LATIN AMERICAN POLICY

U.S. needs new thinking for Latin American policy

 

cmeacham@csis.orgAND R.EVAN ELLISEllisR9@ndu.edu

The United States’ hesitant response to the events currently underway in Venezuela highlights a continuing difficulty of U.S. policy towards the region: a dearth of new ideas.

While some of the brightest minds in the United States have spent the last decades wrestling with the Middle East and the war on terrorism, it is difficult to remember the last time the U.S. government articulated a compelling vision about our Latin American neighbors. There is no other part of the world whose fate is more intertwined with the United States, from the millions of immigrants in the United States with family in the region, to U.S. companies which sell their products to Latin Americans.

It is difficult to think of another power that has spent so little time thinking about neighbors so critical to its own prosperity, while spending so much time, money and creativity on problems so distant. For more than a century, Latin America was ancillary to an Atlantic-centered world dominated by the U.S. and Europe.

The region was a tapestry of contrasts between the cities and the neglected countryside. Even the internal wars and social conflicts which tore Latin America apart during the Cold War were part of an “Atlantic-centered” world, shaped by a struggle between Western democratic capitalism, and a westernized version of communism.

But, in less than a generation, the “globalization” of Latin America has changed each of these dynamics and choices. As most of Latin America thrusts into the broader world economy and embraces the telecommunications and Internet revolutions, no one to our south is truly “off the grid.”

The dichotomy between those “plugged in” to modernity, and those unseen, is breaking down, even if the inequalities associated with it persist. Today, the street vendor in Mexico City can be in daily contact via prepaid cell phone with family in Chiapas, and an immigrant from El Salvador in Washington, D.C., can send money to her mother and video chat with her daughter in San Vicente.

In addition to the “cellphone-smartphone-Facebook-Twitter” revolution, the region’s immersion into the “Community of the Pacific” has changed where its leaders and populations put their attention. New patterns of trade with the Chinese and other Asian countries, has fed the commodity boom, and with it changed the region profoundly. Today, Latin America is China’s second-largest overseas investment destination after Europe, and ranks among the leading export markets for much of the region.

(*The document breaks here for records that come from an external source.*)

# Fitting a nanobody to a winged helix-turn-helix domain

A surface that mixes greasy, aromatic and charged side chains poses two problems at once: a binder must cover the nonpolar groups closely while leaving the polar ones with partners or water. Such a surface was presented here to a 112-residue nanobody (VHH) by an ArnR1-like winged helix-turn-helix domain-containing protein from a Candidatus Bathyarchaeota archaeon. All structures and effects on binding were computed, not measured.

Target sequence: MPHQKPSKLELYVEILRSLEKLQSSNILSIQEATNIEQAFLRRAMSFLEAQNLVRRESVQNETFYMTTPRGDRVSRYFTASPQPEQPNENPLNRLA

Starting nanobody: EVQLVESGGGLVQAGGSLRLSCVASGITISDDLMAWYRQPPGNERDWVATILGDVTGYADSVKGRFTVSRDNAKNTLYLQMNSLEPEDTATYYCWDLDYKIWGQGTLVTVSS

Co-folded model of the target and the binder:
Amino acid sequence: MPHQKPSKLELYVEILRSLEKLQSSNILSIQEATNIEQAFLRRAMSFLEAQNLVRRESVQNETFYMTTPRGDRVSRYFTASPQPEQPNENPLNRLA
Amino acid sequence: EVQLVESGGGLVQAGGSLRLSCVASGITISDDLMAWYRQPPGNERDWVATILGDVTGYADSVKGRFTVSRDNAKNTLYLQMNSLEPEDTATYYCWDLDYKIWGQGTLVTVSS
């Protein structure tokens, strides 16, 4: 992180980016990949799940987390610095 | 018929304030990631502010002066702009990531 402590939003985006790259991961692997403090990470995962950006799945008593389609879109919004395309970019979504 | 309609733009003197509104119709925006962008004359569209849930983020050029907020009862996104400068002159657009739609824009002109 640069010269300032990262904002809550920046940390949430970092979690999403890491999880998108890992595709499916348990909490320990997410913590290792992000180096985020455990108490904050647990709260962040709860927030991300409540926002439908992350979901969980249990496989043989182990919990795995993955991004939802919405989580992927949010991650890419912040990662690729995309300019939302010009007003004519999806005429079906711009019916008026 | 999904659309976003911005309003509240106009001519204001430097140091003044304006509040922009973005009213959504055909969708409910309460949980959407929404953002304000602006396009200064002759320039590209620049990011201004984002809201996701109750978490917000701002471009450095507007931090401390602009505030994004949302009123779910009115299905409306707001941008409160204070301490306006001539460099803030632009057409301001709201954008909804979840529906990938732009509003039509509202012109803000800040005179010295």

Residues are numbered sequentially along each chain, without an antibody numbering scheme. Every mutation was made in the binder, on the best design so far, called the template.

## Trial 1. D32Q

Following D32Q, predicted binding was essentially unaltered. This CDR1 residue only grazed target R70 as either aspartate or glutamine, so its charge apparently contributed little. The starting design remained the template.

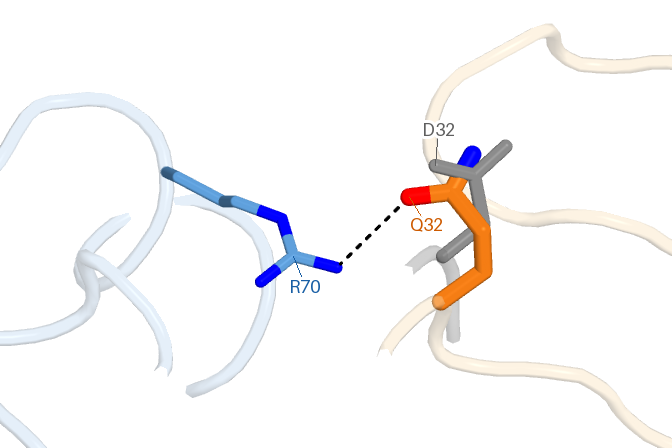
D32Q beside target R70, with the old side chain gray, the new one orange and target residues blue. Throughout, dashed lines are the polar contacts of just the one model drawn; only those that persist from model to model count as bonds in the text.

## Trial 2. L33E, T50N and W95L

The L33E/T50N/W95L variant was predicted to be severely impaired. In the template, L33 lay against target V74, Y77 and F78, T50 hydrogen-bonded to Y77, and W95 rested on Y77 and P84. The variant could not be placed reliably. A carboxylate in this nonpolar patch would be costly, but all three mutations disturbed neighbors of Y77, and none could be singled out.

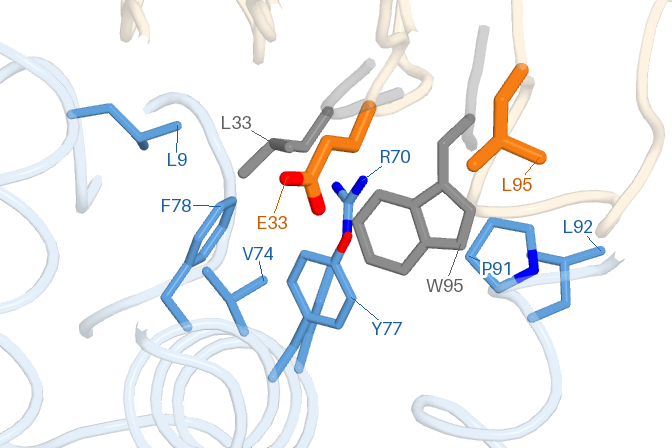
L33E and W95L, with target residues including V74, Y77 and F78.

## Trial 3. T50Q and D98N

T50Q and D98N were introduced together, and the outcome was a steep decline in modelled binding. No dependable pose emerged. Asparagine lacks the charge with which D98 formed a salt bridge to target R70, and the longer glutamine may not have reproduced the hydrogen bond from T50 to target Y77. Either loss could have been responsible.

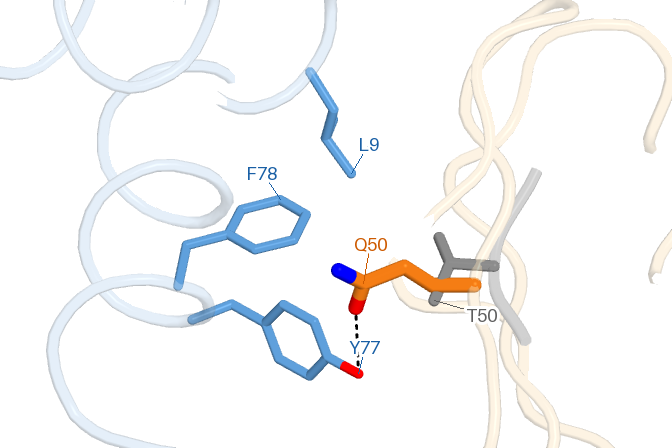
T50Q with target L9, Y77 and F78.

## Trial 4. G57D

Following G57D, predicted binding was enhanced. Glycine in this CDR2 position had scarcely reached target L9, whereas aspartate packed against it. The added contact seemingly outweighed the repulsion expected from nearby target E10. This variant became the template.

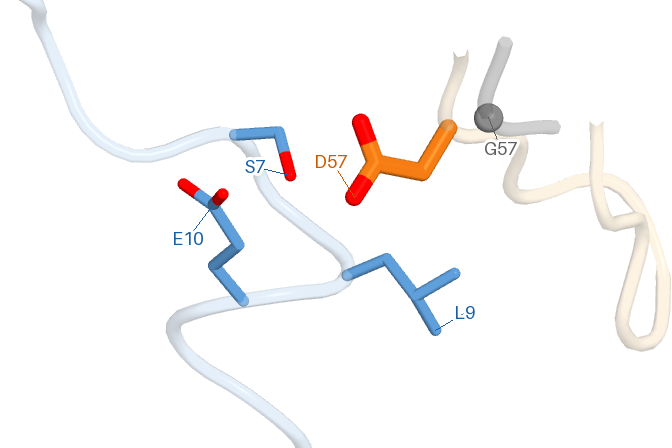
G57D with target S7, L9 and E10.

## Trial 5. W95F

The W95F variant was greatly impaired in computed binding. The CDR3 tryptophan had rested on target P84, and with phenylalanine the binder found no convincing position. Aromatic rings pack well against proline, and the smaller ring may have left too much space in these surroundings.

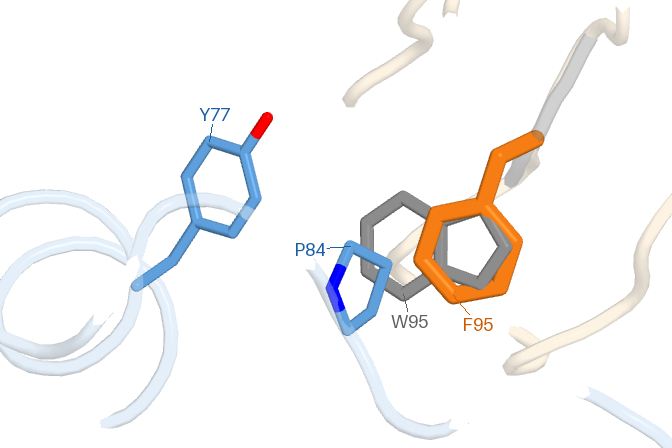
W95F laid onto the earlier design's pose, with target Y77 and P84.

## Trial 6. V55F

The new economy of the Pacific means new options for Latin America, and challenges for which the U.S. has no playbook. While democracy, justice and human rights remain paramount, the U.S. needs new thinking to address the circumstances of the region today. A contemporary approach to the region should include:

•  Focus on the new “Pacific Community.” The U.S. should work to ensure that this new center of global economic vitality is shaped by principles that will ensure its stability and prosperity, regulatory transparency, free trade, and respect for physical and intellectual property. It should support and encourage new regional groupings embodying these values such as the Pacific Alliance, and join those in Asia aspiring to the same through initiatives such as the Trans-Pacific Partnership (TPP).

•  Embrace a comprehensive Immigration Policy. The United States is intimately connected to the region through the millions of Americans of Latin American descent with families there. A U.S. immigration policy grounded in the rule of law, but recognizing that the millions currently lacking legal status are part of our extended family, is a powerful way to demonstrate the cultural bond that the United States shares with Latin America, as well as the sincerity, respect for and compassion towards its people.

•  Presidential level advocacy. For the United States to convince Latin American countries of its commitment to the region, the message must come consistently from the top. The president must develop personal relationships with those leaders trying to propel their countries forward.

Our regional partners must know that we understand how the region is changing, and that we want to partner as equals, with those willing to partner with us. However, a modern day partnership must not only be raised at Latin American summits or “Latino” forums around the U.S., but also during the day-to-day work of a U.S. government equipped to help, but perceived to lack foresight, or to be too distracted to notice or care about the region.

Carl Meacham is director of the Americas Program at the Center for Strategic and International Studies. R. Evan Ellis is associate professor at the National Defense University.